Reattribution refers to the attribution of this reinstall to a specific retargeting campaign therefore a specific traffic source.
Reattribution refers to the attribution of a re-install or opening event to a user who has been inactive on an app for an extended period. A reattribution signal denotes that the user has returned to the app as a result of a retargeting campaign.
It is common for users to permanently discontinue the use of an app by either uninstalling it or not opening it again. However, these users represent potential targets for re-engagement campaigns, given their prior indication of interest in the app. Reattribution distinguishes these re-engaged users from new users who are unfamiliar with the app.
Reattribution pertains to the process of attributing app installs to users who had previously installed the app, but subsequently removed it. The reattribution signal arises when a user, who had deleted the app but remained inactive for a certain duration, is targeted with an advertisement and then reinstalls the app. This new installation or usage phase can be credited to a different ad partner than the initial installation.

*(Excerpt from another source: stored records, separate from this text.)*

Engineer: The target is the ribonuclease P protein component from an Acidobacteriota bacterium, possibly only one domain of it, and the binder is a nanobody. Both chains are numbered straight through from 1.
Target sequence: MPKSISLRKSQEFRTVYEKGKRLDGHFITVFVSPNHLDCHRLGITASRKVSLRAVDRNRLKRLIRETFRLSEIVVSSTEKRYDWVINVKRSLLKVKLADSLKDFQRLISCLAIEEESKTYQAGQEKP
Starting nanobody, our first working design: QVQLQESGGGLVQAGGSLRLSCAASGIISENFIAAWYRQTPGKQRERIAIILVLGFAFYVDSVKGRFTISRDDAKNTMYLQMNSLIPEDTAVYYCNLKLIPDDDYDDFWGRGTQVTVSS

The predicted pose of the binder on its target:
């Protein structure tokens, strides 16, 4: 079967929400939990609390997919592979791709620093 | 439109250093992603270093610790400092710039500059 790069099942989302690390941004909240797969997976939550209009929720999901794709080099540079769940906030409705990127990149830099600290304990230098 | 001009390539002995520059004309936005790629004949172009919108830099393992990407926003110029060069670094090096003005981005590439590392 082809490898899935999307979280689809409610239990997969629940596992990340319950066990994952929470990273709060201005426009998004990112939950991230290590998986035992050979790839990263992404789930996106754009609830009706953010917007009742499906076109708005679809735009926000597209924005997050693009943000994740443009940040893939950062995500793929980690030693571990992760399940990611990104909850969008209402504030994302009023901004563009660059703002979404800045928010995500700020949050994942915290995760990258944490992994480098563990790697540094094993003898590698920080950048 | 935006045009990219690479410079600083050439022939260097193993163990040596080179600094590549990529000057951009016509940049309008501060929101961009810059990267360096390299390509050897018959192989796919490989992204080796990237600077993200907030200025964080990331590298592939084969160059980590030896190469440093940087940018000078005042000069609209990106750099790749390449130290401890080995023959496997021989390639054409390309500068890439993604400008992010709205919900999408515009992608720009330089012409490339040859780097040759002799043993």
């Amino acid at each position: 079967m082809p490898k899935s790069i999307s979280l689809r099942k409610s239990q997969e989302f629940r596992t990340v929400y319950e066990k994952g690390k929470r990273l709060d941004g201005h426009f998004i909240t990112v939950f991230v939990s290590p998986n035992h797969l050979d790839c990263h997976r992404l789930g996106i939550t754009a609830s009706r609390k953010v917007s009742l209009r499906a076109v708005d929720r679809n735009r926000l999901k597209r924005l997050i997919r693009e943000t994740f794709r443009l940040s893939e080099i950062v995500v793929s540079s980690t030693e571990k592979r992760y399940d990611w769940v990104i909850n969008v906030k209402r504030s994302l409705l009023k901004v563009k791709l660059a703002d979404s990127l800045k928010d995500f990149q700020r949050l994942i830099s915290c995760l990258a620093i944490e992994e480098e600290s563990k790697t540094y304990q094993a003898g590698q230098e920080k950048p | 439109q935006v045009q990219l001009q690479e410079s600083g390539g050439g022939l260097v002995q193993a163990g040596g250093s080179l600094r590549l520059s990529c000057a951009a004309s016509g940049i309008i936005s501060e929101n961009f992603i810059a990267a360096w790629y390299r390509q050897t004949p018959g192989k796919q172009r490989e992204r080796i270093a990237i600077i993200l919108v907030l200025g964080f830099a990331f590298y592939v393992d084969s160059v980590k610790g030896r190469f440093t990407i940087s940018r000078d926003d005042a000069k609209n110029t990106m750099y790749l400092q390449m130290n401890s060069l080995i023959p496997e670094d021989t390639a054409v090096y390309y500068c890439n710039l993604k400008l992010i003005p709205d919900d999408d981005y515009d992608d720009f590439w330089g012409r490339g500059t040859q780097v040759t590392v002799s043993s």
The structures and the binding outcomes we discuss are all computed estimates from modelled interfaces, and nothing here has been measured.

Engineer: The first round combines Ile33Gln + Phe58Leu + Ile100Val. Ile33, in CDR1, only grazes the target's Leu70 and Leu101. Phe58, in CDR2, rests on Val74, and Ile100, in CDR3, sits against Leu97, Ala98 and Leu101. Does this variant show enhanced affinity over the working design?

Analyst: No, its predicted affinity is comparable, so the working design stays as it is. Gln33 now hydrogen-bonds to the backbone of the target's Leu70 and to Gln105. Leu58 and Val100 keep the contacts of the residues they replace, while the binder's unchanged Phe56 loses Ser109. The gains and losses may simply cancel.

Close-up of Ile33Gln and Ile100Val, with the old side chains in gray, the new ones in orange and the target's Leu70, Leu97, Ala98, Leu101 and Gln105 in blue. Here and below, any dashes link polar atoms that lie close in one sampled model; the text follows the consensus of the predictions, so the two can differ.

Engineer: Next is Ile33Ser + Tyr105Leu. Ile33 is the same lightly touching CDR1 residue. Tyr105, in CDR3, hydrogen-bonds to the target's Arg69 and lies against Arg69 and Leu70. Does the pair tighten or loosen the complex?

Following the removal of an app, there exists a reattribution window that denotes a specific time frame during which the user can reinstall the app. Typically, a user is considered inactive after seven days of uninstallation, and the reattribution window exists for another seven days. However, these time frames are adjustable according to the requirements of the app.
The primary reason for reattribution is that there was already an established attribution source. For instance, if a user initially installed an app through a particular advertising campaign but subsequently deleted it, and then reinstalls the app within the reattribution window via another retargeting campaign, the current installation must be attributed to the secondary source that caused the user to return to the app.
Reattribution provides app marketers with valuable insights into the campaign or creative that prompted a user’s return to the app. This data can be used to fine-tune re-engagement campaigns and effectively recapture users who have been inactive for an extended period.
In addition to its usefulness for re-engagement efforts, reattribution plays a crucial role in evaluating the efficacy of retargeting campaigns for marketers. By tracking user activity against industry benchmarks and ideal user journeys, marketers can determine when users are not as active as expected and launch targeted retargeting campaigns to re-engage them.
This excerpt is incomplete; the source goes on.